Undernutrition, the result of insufficient food intake and repeated infectious diseases, decreases a child's resistance to infection and is the underlying cause in up to half of all under-five deaths.33 With 42 percent of South Asia's under-five population underweight, the region has the highest rate of undernutrition world­wide.34 Maternal undernutrition is also a significant contributing factor to child mortality, leading to children who are severely underweight with stunted physical and intellectual growth.35

The low status of women presents serious challenges in reducing child mortality, especi­ally in South Asia and sub-Saharan Africa. In India, for example, girls are up to 50 percent more likely than boys to die between their first and fifth birthdays.36 Exclusion of girls from health care is often most severe in rural areas and in urban slums, where women are largely illiterate and suffer from sociocultural barriers to services, compromising the health of all family members.37 Poverty, race, language, and culture are other factors excluding women and their children from public health services.38

Armed conflicts and AIDS also affect a young child's prospects for survival.
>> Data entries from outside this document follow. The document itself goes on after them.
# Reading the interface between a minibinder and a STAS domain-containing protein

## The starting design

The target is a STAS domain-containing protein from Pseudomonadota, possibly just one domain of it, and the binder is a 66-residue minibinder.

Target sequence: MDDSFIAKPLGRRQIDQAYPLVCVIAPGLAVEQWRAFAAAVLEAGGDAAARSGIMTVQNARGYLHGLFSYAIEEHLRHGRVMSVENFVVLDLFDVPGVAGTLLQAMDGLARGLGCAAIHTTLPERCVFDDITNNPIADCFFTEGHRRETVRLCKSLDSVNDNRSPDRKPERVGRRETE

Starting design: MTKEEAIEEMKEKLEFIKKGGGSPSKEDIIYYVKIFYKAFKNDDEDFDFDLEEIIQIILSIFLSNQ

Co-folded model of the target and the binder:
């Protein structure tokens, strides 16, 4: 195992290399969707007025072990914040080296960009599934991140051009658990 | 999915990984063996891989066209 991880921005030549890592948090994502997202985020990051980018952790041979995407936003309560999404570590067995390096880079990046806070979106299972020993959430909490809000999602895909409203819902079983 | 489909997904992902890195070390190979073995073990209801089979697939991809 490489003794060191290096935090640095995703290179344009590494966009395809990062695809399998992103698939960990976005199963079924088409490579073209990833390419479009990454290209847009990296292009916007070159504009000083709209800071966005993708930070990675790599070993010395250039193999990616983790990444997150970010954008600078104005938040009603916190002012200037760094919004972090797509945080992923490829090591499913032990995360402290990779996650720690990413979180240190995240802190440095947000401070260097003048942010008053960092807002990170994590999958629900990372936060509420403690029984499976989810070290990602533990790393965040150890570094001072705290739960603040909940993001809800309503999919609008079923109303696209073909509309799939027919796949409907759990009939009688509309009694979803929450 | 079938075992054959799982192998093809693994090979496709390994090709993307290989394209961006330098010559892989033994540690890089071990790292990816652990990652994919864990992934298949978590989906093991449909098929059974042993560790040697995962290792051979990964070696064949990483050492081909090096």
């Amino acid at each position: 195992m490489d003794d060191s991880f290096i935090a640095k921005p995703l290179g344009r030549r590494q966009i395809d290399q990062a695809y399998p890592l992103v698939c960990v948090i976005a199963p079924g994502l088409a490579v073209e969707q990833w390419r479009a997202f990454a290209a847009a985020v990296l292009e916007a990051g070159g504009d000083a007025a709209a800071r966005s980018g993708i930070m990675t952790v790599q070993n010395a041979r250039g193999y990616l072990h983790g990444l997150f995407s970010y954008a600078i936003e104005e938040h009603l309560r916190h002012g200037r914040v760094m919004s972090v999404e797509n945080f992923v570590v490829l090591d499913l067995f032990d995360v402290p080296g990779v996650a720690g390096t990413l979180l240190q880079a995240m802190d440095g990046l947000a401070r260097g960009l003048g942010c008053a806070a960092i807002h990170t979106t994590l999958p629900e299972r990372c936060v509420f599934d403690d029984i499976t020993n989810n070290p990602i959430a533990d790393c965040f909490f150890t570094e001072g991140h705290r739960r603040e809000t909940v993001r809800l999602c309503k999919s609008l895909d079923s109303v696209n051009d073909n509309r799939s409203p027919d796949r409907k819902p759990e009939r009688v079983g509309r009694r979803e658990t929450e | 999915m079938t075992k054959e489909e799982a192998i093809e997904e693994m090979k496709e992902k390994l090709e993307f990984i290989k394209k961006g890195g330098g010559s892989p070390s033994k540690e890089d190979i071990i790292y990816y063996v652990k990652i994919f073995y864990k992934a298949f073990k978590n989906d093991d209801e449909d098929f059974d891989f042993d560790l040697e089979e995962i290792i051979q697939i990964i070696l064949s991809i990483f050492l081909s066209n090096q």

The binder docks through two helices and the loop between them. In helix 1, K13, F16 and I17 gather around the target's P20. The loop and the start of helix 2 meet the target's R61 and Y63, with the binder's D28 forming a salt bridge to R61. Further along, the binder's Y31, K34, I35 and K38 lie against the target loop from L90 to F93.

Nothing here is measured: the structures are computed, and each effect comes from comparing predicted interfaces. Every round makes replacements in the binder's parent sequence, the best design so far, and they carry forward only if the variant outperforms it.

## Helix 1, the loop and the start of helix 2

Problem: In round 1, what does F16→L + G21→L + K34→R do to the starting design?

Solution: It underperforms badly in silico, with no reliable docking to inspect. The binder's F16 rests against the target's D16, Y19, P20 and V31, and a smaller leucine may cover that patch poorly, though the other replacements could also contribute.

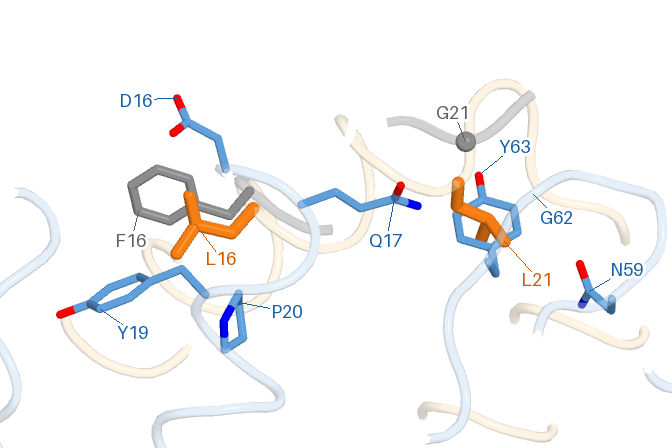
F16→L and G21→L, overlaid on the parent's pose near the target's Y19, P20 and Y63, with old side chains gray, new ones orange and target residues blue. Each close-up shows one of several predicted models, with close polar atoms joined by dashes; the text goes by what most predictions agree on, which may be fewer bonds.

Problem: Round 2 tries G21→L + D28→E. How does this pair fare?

More than half of the 11 countries where 20 percent or more of children die before age five suffered a major armed conflict since 1989.39 In the war-torn Democratic Republic of Congo, for example, the child mortality rate was 211 per 1,000 live births in 2000-05.40 AIDS has also destabilized sub-Saharan Africa, leaving 12 million children without parents.41 A motherless child is more likely than an infant with a surviving mother to die before reaching age two.42 And the children themselves are dying of AIDS: sub-Saharan Africa accounts for almost 90 percent of pedi­atric HIV infections.43

The MDG campaign has encouraged basic health interventions, such as early and exclusive breastfeeding, measles immunization, and Vitamin A supplementation, which have decreased child mortality rates.44 In Latin America, timely measles immunization since 2000 has reached 93 percent of the region's population, nearly eliminating this disease that still kills at least 1 million people a year, 80 percent of whom are children under the age of five.45

If the MDG is to be reached, annual child mortality must be reduced to fewer than 5 million by 2015.46 Achieving this will rely heavily on accomplishing the other important Millen­nium Development Goals: reducing poverty and hunger, improving maternal health, increasing the use of cleaner water and sanitation, and providing affordable essential drugs on a sus­tainable basis.